In August 2009, Australian security and police agencies foiled an al-Shabab associated plot to attack Holsworthy Army Barracks in Sydney. Code-named Operation Neath, the counter-terrorism operation disrupted a mass-shooting plot in its early stages. Five men were charged and three were convicted of planning to attack the barracks.

Yet so far we have seen few positive results from incarcerating terrorist offenders in maximum security facilities. Khaled Sharrouf, for example, who recently rose to international notoriety for his barbarous activities in Iraq, was one of those convicted after Operation Pendennis and served time in Goulburn’s maximum-security jail. Released in 2009, Sharrouf has gone on to fight with IS. More hardened than ever before, one could argue that his time in prison made him worse.

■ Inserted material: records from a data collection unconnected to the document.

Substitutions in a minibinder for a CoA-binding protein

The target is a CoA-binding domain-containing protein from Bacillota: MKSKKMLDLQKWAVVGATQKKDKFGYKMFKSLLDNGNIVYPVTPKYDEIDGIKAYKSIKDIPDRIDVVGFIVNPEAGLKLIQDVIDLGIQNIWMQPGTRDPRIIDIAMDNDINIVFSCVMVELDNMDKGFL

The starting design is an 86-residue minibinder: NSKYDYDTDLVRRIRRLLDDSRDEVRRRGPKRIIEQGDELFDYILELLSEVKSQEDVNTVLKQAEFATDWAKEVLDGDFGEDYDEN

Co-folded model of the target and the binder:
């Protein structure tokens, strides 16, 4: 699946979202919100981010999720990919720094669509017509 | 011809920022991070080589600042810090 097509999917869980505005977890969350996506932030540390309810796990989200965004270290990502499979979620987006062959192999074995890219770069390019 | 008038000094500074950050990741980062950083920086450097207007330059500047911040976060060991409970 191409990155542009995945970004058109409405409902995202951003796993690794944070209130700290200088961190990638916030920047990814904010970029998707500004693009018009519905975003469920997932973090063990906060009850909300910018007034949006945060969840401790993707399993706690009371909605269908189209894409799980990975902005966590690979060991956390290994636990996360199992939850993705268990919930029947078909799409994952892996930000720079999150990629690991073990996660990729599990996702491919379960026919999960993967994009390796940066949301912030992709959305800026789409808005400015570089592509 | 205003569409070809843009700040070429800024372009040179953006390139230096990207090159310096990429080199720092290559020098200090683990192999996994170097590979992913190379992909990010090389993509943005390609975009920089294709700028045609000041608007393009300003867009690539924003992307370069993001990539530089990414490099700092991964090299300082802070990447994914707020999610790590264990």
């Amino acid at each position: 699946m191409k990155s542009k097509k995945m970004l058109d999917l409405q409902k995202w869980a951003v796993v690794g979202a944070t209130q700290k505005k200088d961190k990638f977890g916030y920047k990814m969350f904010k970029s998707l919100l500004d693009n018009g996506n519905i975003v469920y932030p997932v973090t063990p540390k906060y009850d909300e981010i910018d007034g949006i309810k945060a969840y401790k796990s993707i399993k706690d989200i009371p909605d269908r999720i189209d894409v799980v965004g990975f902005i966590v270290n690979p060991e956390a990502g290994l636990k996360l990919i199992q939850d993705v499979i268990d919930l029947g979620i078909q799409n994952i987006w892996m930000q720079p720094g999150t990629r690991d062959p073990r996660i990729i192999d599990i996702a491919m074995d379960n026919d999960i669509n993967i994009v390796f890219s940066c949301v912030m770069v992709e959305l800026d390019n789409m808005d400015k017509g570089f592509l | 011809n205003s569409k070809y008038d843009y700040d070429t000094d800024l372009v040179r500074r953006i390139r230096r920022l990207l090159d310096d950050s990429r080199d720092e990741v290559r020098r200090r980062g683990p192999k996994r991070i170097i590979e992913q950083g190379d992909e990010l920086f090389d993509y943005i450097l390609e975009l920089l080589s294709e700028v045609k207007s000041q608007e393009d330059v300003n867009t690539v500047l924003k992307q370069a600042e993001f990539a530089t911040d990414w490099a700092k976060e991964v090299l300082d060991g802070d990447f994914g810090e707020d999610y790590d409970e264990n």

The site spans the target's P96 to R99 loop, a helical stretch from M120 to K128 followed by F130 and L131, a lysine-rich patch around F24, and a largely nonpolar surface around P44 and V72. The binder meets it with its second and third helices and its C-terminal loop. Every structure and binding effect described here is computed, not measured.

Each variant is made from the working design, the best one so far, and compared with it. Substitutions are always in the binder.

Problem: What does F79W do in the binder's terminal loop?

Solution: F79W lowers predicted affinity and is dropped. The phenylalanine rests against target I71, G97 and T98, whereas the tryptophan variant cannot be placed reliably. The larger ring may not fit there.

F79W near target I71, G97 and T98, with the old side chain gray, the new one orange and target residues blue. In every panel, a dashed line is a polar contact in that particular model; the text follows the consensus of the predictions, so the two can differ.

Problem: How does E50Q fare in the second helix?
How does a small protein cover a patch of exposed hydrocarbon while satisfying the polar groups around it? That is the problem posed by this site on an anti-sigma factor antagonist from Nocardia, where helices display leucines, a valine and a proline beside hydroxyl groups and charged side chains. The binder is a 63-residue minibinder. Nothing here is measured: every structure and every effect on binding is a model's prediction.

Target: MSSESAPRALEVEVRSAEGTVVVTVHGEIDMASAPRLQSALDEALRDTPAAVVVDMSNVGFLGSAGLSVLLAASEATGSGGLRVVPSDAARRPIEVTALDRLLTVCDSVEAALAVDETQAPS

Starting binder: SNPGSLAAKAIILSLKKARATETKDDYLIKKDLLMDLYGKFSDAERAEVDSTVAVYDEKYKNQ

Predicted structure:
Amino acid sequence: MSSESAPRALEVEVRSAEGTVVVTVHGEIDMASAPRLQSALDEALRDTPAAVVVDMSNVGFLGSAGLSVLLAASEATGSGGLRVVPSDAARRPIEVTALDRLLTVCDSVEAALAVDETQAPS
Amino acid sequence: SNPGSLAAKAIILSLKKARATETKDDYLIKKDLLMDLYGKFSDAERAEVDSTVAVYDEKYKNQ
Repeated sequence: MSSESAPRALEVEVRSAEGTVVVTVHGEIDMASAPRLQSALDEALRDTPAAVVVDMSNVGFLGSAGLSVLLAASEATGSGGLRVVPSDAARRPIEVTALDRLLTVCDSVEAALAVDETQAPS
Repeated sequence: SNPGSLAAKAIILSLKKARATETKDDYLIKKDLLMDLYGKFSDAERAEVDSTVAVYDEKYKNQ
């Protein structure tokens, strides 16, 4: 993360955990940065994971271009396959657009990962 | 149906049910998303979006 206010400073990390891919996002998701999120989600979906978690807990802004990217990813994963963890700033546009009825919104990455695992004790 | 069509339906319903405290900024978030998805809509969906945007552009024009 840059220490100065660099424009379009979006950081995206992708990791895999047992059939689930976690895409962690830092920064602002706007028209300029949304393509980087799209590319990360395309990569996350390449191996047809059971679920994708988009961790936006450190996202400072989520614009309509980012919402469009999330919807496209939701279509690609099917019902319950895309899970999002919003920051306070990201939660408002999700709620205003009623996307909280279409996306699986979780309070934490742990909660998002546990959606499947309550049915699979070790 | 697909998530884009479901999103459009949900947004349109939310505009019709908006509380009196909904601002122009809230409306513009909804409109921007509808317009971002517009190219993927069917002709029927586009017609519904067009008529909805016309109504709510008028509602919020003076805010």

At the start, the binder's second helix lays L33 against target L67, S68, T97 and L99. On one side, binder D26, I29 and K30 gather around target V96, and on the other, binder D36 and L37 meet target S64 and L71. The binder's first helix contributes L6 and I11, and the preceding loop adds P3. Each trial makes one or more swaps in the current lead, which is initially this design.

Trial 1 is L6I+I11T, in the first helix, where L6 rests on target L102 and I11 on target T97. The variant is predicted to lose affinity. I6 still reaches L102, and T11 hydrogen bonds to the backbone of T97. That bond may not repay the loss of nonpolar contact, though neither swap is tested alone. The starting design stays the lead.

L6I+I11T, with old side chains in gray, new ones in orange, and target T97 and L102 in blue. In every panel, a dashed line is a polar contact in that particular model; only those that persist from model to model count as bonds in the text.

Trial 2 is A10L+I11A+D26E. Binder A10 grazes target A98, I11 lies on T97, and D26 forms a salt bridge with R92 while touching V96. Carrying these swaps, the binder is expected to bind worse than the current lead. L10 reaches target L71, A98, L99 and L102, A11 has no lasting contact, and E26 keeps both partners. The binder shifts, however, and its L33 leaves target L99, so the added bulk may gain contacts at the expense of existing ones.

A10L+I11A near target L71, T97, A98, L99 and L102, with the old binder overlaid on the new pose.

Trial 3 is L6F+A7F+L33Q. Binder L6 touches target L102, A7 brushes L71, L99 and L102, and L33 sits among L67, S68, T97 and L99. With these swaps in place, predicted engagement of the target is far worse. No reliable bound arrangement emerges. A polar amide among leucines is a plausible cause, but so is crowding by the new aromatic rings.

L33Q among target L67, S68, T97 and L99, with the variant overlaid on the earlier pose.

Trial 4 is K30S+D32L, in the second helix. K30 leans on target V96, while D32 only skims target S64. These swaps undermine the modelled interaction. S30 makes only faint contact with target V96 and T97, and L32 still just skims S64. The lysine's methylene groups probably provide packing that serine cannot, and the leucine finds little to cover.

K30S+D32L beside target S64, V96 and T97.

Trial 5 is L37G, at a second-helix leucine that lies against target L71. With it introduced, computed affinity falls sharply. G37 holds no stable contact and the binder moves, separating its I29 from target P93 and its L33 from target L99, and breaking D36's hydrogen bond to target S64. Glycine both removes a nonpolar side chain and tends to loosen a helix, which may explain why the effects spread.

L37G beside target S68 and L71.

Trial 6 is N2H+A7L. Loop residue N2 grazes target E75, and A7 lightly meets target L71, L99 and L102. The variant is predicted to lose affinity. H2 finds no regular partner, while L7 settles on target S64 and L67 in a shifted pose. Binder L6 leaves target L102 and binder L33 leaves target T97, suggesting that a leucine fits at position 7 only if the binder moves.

Khalef Sharrouf was convicted after Operation Pendennis and emerged from prison as a more serious threat.

For those still in jail, corrections officials claim that ­an alleged leader of the Australian IS group is suspected of passing orders from inside Goulburn Jail. Several inmates convicted as a result of Operation Pendennis, the officials say, “are ­capable of plotting acts of terror” despite being held in tight security.

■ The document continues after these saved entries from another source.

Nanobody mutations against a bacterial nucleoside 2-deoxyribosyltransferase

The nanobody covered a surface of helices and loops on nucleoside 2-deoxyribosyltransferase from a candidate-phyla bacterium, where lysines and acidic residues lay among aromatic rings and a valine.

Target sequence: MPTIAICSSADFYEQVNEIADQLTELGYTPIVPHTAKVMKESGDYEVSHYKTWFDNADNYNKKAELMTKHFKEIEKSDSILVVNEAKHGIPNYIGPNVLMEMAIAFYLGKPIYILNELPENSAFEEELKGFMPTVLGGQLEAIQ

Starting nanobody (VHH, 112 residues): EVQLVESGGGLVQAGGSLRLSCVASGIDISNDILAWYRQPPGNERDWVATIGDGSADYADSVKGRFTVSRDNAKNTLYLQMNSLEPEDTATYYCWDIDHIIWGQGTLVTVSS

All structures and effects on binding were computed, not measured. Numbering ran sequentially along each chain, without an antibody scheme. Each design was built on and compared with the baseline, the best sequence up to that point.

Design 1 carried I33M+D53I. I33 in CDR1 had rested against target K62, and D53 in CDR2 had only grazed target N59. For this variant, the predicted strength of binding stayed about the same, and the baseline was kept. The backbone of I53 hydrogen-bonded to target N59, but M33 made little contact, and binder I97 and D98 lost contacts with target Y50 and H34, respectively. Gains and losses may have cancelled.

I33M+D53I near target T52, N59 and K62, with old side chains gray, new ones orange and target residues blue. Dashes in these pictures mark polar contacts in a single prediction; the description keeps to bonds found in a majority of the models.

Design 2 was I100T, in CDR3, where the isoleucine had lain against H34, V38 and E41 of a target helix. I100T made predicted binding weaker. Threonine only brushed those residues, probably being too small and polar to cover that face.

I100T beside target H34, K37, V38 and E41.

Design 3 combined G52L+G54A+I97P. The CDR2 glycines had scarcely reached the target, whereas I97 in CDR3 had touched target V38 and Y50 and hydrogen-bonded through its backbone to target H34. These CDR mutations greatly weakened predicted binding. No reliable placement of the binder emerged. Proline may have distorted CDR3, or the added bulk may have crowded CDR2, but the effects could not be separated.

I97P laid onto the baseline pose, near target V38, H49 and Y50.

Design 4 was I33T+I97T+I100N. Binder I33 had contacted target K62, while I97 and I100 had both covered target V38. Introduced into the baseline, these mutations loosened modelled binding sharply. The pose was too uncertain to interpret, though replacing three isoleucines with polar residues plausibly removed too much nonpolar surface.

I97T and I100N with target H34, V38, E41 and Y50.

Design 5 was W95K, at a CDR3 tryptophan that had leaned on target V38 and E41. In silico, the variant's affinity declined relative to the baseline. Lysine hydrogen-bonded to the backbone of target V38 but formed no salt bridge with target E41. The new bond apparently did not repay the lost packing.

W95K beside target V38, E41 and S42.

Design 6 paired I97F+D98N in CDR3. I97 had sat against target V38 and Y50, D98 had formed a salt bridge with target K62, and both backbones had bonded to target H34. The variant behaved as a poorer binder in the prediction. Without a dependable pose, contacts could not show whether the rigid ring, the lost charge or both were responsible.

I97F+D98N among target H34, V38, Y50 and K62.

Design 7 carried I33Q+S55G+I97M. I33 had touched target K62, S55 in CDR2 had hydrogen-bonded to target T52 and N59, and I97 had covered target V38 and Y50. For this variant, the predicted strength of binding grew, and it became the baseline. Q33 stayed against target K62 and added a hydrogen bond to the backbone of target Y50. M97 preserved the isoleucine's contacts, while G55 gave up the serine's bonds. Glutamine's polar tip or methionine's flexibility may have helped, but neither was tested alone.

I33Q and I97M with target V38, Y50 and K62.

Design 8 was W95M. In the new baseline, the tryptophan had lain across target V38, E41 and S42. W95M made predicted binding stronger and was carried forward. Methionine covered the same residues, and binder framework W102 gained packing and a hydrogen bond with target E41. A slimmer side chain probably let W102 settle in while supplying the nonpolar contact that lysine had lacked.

The government will introduce new counter-terrorism legislation this week to give security agencies greater resources and powers to combat home-grown terrorism and Australians participating in terrorist activities overseas. Some of these new measures will make it easier to get convictions for terrorism offences, including lowering the threshold for arrest without warrant.

Yet with no precise game plan, Team Australia is already floundering. No wonder, considering we have left it too long to educate team members, particularly those on the sidelines or margins, about the rules and how to play “Australian”.

With 15 more people dropping out of the team, the endemic cycle of terrorism will continue if we continue down our path of harsh incarceration policies with no prospects for rehabilitation.